→ What is required
Pick out each line of the records that includes the string "hydrogen", and copy it.

════

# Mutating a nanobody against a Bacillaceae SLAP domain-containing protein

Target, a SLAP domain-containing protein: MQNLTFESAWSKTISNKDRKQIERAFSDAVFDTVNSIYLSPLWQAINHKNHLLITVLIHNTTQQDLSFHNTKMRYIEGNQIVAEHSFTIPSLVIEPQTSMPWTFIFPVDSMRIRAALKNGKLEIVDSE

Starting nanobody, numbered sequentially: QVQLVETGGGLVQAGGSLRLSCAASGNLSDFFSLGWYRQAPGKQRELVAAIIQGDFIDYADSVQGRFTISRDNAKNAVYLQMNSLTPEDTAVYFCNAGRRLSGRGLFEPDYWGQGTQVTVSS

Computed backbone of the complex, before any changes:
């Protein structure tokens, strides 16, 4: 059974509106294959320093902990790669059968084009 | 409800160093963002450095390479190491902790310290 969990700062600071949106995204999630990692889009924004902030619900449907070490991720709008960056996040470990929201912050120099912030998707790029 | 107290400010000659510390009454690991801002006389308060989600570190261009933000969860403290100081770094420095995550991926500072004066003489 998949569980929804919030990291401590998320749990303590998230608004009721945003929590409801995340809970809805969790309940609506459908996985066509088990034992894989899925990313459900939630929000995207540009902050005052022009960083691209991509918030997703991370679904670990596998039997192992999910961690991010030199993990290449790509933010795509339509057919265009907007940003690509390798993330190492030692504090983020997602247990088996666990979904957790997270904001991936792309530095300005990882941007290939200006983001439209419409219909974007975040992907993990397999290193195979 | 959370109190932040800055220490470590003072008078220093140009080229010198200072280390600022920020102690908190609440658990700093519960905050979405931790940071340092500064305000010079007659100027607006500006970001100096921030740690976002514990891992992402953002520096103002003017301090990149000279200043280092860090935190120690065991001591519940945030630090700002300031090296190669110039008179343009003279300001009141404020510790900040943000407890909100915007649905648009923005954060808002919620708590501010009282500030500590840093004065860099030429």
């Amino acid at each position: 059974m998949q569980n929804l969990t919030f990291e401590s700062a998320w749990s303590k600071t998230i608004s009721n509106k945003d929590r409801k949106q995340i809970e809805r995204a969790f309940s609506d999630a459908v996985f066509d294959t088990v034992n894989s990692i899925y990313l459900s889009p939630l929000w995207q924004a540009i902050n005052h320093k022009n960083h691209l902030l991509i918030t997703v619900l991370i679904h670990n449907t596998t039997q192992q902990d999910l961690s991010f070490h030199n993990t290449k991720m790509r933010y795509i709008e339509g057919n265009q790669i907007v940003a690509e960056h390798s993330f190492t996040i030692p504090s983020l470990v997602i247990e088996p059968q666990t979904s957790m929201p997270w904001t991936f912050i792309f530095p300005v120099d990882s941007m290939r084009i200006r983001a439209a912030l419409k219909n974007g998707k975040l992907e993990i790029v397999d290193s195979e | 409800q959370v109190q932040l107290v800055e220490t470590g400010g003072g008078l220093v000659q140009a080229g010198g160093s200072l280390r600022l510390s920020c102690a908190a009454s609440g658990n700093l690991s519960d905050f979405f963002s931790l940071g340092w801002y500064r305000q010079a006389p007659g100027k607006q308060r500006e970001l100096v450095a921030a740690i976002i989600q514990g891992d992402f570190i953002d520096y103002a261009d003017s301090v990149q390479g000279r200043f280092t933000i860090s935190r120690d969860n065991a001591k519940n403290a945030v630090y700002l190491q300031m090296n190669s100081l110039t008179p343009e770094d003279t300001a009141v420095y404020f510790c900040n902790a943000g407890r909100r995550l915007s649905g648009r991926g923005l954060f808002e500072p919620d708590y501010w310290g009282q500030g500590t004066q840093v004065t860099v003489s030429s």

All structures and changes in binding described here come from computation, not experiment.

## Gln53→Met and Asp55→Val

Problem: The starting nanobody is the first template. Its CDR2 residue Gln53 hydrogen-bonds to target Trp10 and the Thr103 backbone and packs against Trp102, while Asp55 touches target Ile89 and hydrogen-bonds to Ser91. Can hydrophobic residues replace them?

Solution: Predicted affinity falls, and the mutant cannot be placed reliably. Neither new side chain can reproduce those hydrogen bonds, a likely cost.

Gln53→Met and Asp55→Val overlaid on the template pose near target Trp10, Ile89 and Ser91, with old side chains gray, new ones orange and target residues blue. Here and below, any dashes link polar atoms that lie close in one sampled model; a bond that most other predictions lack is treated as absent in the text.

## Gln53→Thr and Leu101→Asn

════

→ Finished exercise
Problem: The starting nanobody is the first template. Its CDR2 residue Gln53 hydrogen-bonds to target Trp10 and the Thr103 backbone and packs against Trp102, while Asp55 touches target Ile89 and hydrogen-bonds to Ser91. Can hydrophobic residues replace them?
Solution: Predicted affinity falls, and the mutant cannot be placed reliably. Neither new side chain can reproduce those hydrogen bonds, a likely cost.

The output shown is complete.